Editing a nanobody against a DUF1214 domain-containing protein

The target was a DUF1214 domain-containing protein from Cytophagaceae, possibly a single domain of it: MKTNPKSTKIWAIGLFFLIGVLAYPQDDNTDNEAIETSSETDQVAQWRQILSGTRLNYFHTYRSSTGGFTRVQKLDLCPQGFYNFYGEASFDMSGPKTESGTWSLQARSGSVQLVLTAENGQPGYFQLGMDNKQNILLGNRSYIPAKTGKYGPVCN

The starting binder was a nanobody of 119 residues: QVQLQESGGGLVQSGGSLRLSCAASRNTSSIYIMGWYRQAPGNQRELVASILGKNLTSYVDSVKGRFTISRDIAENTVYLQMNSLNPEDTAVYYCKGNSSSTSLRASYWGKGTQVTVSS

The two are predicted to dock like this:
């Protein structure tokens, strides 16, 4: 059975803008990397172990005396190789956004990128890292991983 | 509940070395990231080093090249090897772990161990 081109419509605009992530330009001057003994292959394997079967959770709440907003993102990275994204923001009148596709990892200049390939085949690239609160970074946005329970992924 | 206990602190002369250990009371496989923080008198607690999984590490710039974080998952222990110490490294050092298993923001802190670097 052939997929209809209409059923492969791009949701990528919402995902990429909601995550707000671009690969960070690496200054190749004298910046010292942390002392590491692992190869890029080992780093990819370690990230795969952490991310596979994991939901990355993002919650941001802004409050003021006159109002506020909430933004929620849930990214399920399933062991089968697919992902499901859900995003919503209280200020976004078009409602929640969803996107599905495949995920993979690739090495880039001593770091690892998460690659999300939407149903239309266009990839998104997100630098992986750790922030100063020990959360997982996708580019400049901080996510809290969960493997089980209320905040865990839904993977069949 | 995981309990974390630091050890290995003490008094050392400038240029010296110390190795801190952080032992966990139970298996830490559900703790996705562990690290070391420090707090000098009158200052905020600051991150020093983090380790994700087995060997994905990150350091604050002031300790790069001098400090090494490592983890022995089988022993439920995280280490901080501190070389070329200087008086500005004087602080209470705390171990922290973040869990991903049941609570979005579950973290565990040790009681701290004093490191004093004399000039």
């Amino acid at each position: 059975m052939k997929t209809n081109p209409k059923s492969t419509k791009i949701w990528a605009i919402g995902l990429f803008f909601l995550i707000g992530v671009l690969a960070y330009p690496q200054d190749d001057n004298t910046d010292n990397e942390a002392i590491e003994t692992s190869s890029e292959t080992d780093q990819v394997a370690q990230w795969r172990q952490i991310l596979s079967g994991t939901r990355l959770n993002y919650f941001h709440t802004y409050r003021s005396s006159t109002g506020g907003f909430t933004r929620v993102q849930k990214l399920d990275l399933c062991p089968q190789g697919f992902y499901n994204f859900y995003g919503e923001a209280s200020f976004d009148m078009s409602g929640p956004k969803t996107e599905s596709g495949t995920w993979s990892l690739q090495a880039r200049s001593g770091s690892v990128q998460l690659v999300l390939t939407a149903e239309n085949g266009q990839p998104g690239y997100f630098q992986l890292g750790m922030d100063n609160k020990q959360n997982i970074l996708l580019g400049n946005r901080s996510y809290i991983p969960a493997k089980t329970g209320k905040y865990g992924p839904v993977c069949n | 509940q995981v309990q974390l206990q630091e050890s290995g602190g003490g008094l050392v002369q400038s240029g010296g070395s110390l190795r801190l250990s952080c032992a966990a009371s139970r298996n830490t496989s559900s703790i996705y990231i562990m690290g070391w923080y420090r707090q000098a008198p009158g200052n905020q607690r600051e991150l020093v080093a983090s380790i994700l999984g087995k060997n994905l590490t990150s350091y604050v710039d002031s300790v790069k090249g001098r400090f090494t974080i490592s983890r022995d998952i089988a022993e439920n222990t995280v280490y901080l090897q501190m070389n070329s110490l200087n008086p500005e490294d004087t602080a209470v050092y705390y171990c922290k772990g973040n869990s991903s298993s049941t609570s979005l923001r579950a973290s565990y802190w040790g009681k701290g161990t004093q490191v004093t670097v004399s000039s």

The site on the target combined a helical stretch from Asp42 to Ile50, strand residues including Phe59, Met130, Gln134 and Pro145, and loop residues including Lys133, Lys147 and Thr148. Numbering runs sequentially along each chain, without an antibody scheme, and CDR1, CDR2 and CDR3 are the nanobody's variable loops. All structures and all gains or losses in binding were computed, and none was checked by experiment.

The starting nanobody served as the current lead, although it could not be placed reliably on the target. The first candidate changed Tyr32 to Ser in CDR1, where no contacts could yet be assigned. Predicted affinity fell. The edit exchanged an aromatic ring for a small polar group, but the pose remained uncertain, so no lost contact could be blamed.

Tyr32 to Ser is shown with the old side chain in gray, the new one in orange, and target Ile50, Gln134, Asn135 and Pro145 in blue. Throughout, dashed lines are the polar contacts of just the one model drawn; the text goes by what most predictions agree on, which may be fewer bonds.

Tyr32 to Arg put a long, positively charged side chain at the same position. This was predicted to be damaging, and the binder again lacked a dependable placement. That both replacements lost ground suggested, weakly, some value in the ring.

-=-=-

In the listing above, find the line with "The target was" and the line with "The starting binder". Output those two lines and every line between them, exactly as written.

> _EXERCISE OUTPUT_
The target was a DUF1214 domain-containing protein from Cytophagaceae, possibly a single domain of it: MKTNPKSTKIWAIGLFFLIGVLAYPQDDNTDNEAIETSSETDQVAQWRQILSGTRLNYFHTYRSSTGGFTRVQKLDLCPQGFYNFYGEASFDMSGPKTESGTWSLQARSGSVQLVLTAENGQPGYFQLGMDNKQNILLGNRSYIPAKTGKYGPVCN

The starting binder was a nanobody of 119 residues: QVQLQESGGGLVQSGGSLRLSCAASRNTSSIYIMGWYRQAPGNQRELVASILGKNLTSYVDSVKGRFTISRDIAENTVYLQMNSLNPEDTAVYYCKGNSSSTSLRASYWGKGTQVTVSS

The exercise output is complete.